As many as 80% of companies have or will implement conversational customer engagement technologies to improve customer experience, and more than half will do so using a communications platform-as-a-service (CPaaS) offering to deliver the efficient, hyper-personalised contextual experiences their customers want most, according to a study from IDC and Sinch.
The study, Leveraging conversations to drive innovation and differentiation in the enterprise, authored by the research firm and the customer engagement technology provider, is a global survey of customer experience decision-makers at 350 enterprises. It was conducted to provide insights on the status of conversational customer engagement – defined as the ability to communicate interactively with customers from one digital channel to another while retaining context – and to assess its impact on business outcomes.
The study notes that as enterprises emerge from dealing with the impact of Covid-19, re-architecting their IT infrastructure to leverage digital platforms will be a major priority, with customer experience a top driver of these investments. It added that multichannel communications have empowered companies to connect with their customers on the channel of their choice, such as SMS, voice, email, Facebook Messenger, WhatsApp or Instagram. Conversational customer engagement allows them to keep the conversation going between channels without losing context.

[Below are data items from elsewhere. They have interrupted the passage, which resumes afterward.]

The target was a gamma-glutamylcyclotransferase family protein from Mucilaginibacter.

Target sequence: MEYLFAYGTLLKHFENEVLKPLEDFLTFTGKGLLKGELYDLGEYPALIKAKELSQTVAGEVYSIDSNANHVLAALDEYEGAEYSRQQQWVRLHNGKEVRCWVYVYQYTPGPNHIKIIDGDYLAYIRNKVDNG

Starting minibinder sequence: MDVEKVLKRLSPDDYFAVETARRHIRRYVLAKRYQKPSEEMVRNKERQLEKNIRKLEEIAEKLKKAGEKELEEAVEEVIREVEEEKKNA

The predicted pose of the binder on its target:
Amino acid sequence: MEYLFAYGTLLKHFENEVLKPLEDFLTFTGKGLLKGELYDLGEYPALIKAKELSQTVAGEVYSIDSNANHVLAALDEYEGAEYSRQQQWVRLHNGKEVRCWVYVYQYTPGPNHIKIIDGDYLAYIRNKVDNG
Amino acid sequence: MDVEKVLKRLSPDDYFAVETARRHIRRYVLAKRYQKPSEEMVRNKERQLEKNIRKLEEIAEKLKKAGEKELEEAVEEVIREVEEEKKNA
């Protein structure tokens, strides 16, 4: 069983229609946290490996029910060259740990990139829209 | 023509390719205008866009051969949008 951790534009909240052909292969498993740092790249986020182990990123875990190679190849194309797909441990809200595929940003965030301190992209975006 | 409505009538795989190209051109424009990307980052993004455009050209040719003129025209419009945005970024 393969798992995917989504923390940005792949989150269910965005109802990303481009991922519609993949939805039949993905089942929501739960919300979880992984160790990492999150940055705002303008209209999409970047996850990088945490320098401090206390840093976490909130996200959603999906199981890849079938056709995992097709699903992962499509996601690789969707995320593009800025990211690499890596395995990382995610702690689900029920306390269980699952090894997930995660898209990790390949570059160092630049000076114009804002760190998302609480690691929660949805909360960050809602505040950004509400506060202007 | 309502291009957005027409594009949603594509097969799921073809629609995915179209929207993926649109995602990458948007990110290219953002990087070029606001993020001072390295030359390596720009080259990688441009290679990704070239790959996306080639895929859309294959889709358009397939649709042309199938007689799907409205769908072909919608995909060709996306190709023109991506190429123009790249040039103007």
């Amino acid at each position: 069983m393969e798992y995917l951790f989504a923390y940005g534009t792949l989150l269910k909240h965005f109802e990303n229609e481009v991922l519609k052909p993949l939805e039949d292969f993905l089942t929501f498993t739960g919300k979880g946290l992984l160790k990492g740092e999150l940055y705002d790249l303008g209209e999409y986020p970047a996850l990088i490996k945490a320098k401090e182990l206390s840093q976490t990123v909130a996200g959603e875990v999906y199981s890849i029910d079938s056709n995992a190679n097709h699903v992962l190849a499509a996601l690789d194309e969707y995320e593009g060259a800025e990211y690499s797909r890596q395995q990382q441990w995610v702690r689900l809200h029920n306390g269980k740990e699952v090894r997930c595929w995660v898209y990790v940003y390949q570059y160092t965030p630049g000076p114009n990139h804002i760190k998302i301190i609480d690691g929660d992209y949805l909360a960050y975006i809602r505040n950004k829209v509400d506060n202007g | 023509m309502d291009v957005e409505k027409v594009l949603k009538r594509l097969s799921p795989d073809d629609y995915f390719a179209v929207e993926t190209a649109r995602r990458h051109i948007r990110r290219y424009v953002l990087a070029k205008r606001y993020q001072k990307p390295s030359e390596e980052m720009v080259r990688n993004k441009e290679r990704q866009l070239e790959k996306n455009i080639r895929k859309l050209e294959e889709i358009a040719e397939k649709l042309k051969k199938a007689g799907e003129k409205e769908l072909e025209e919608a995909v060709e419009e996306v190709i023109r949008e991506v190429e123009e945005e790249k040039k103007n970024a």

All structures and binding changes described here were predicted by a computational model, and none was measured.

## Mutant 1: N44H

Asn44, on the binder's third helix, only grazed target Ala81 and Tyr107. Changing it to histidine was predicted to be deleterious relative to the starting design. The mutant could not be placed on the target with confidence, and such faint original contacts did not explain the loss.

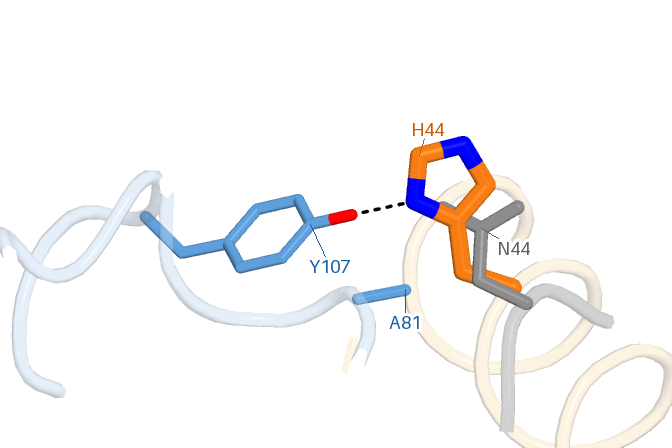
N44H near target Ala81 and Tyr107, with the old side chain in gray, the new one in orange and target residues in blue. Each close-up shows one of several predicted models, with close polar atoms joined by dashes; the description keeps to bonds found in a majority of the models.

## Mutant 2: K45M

Significantly, all respondents in this study currently used digital customer engagement across multiple channels, and 79% of respondents have initiated or plan to implement conversational customer engagement. The majority (52%) said they will deploy CPaaS platforms to do so.
Drilling down deeper into the specific contribution of CPaaS, IDC said it could serve as a springboard for customer engagement innovation, and when integrated with existing CRM and contact centre technologies, it could enhance their capabilities and extend their useful life.
While IDC observed that enterprises currently use their CRM and call centre platforms mainly for conversational engagement, with CPaaS as a third option, it added that CPaaS has become an important platform for enterprise developers, citing research calculating that half of such workers had engaged directly with a CPaaS provider.
IDC fundamentally regards the cloud-native CPaaS as aptly suited to drive the digital engagement strategies of enterprises, orchestrating sophisticated workflows from CRM platforms to call centres, which support intelligent case routing and personalised interactions. It added that it sees CPaaS as providing businesses with an interconnected global network of operators, as well as real-time access and scale for communications across multiple channels (voice, messaging, video and email), making it easy to deliver efficient, hyper-personalised contextual customer experiences.
The survey also found that while most companies employed multiple channels and a majority are using conversation systems, only 22% of companies use more than three channels for conversational engagement.
Looking at use cases for customer engagement technology, the study found customer service activities – such as customer care and support and customer satisfaction surveys – were the most commonplace, followed by operations activities and transactions tied to financial payments.
In conclusion, IDC cautioned that there were challenges in implementing conversational customer engagement. It said companies needed to find the right partner with the relevant technology platform and expertise to establish a road map that “truly optimised” the customer journey, and that they also needed to understand the ROI and vision to engage a broad range of personas across the customer lifecycle, from customer acquisition to customer care, to benefit from the totality of the process.